_Work to be completed_. Skip any image you find and restate the rest of the data word for word.

Segment Start: Material provided

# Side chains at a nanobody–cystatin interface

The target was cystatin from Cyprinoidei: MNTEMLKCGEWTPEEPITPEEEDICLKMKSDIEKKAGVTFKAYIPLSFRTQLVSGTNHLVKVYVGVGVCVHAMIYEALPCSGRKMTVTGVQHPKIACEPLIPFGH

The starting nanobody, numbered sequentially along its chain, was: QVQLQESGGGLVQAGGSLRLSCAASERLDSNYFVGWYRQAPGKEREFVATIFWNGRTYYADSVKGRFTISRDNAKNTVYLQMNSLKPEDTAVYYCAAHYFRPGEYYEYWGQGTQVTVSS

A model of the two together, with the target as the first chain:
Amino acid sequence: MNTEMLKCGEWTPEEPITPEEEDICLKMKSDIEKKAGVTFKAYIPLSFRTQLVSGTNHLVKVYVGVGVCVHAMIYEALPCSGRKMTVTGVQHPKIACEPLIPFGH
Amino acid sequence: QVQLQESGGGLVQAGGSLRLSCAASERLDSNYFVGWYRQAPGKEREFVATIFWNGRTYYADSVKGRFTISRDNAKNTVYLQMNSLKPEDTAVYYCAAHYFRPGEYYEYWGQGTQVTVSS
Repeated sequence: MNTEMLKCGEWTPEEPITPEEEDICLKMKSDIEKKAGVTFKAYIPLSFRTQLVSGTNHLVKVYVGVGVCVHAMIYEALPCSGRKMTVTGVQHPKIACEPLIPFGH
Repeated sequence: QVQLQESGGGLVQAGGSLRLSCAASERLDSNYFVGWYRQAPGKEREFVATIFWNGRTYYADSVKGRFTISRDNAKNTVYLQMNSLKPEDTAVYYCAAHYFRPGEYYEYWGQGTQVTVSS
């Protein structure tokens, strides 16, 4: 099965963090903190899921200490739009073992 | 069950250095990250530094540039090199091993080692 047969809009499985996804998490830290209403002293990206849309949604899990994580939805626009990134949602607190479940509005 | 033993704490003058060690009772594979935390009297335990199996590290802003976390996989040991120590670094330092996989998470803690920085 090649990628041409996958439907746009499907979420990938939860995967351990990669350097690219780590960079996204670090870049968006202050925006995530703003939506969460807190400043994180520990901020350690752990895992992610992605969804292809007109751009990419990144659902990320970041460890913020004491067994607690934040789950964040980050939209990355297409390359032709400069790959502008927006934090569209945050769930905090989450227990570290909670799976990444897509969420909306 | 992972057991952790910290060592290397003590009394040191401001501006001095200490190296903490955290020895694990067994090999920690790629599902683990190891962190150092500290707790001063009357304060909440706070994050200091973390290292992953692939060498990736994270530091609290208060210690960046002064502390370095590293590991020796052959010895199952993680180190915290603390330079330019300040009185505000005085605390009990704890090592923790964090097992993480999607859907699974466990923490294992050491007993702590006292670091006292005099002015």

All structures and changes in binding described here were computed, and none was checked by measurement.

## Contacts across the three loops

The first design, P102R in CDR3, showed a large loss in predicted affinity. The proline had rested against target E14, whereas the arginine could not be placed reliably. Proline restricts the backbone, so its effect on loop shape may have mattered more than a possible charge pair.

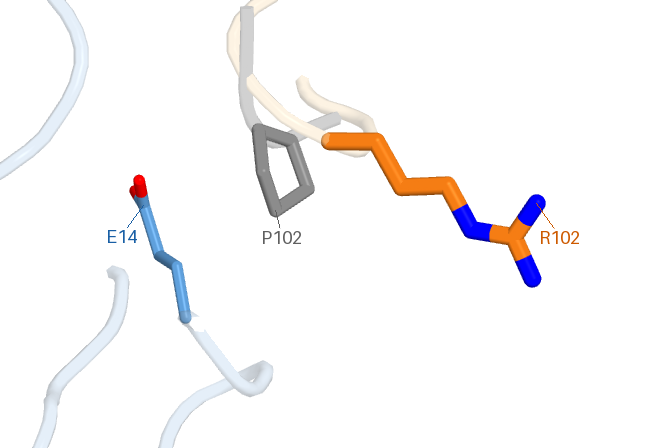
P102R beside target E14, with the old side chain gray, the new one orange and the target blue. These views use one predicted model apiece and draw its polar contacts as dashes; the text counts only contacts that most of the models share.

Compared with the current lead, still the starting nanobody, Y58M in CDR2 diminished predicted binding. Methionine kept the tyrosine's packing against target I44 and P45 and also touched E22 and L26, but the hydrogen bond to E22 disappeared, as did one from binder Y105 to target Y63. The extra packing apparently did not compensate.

Segment End: Material provided

_Response area_.
# Side chains at a nanobody–cystatin interface

The target was cystatin from Cyprinoidei: MNTEMLKCGEWTPEEPITPEEEDICLKMKSDIEKKAGVTFKAYIPLSFRTQLVSGTNHLVKVYVGVGVCVHAMIYEALPCSGRKMTVTGVQHPKIACEPLIPFGH

The starting nanobody, numbered sequentially along its chain, was: QVQLQESGGGLVQAGGSLRLSCAASERLDSNYFVGWYRQAPGKEREFVATIFWNGRTYYADSVKGRFTISRDNAKNTVYLQMNSLKPEDTAVYYCAAHYFRPGEYYEYWGQGTQVTVSS

A model of the two together, with the target as the first chain:
Amino acid sequence: MNTEMLKCGEWTPEEPITPEEEDICLKMKSDIEKKAGVTFKAYIPLSFRTQLVSGTNHLVKVYVGVGVCVHAMIYEALPCSGRKMTVTGVQHPKIACEPLIPFGH
Amino acid sequence: QVQLQESGGGLVQAGGSLRLSCAASERLDSNYFVGWYRQAPGKEREFVATIFWNGRTYYADSVKGRFTISRDNAKNTVYLQMNSLKPEDTAVYYCAAHYFRPGEYYEYWGQGTQVTVSS
Repeated sequence: MNTEMLKCGEWTPEEPITPEEEDICLKMKSDIEKKAGVTFKAYIPLSFRTQLVSGTNHLVKVYVGVGVCVHAMIYEALPCSGRKMTVTGVQHPKIACEPLIPFGH
Repeated sequence: QVQLQESGGGLVQAGGSLRLSCAASERLDSNYFVGWYRQAPGKEREFVATIFWNGRTYYADSVKGRFTISRDNAKNTVYLQMNSLKPEDTAVYYCAAHYFRPGEYYEYWGQGTQVTVSS
């Protein structure tokens, strides 16, 4: 099965963090903190899921200490739009073992 | 069950250095990250530094540039090199091993080692 047969809009499985996804998490830290209403002293990206849309949604899990994580939805626009990134949602607190479940509005 | 033993704490003058060690009772594979935390009297335990199996590290802003976390996989040991120590670094330092996989998470803690920085 090649990628041409996958439907746009499907979420990938939860995967351990990669350097690219780590960079996204670090870049968006202050925006995530703003939506969460807190400043994180520990901020350690752990895992992610992605969804292809007109751009990419990144659902990320970041460890913020004491067994607690934040789950964040980050939209990355297409390359032709400069790959502008927006934090569209945050769930905090989450227990570290909670799976990444897509969420909306 | 992972057991952790910290060592290397003590009394040191401001501006001095200490190296903490955290020895694990067994090999920690790629599902683990190891962190150092500290707790001063009357304060909440706070994050200091973390290292992953692939060498990736994270530091609290208060210690960046002064502390370095590293590991020796052959010895199952993680180190915290603390330079330019300040009185505000005085605390009990704890090592923790964090097992993480999607859907699974466990923490294992050491007993702590006292670091006292005099002015």

All structures and changes in binding described here were computed, and none was checked by measurement.

## Contacts across the three loops

The first design, P102R in CDR3, showed a large loss in predicted affinity. The proline had rested against target E14, whereas the arginine could not be placed reliably. Proline restricts the backbone, so its effect on loop shape may have mattered more than a possible charge pair.

P102R beside target E14, with the old side chain gray, the new one orange and the target blue. These views use one predicted model apiece and draw its polar contacts as dashes; the text counts only contacts that most of the models share.

Compared with the current lead, still the starting nanobody, Y58M in CDR2 diminished predicted binding. Methionine kept the tyrosine's packing against target I44 and P45 and also touched E22 and L26, but the hydrogen bond to E22 disappeared, as did one from binder Y105 to target Y63. The extra packing apparently did not compensate.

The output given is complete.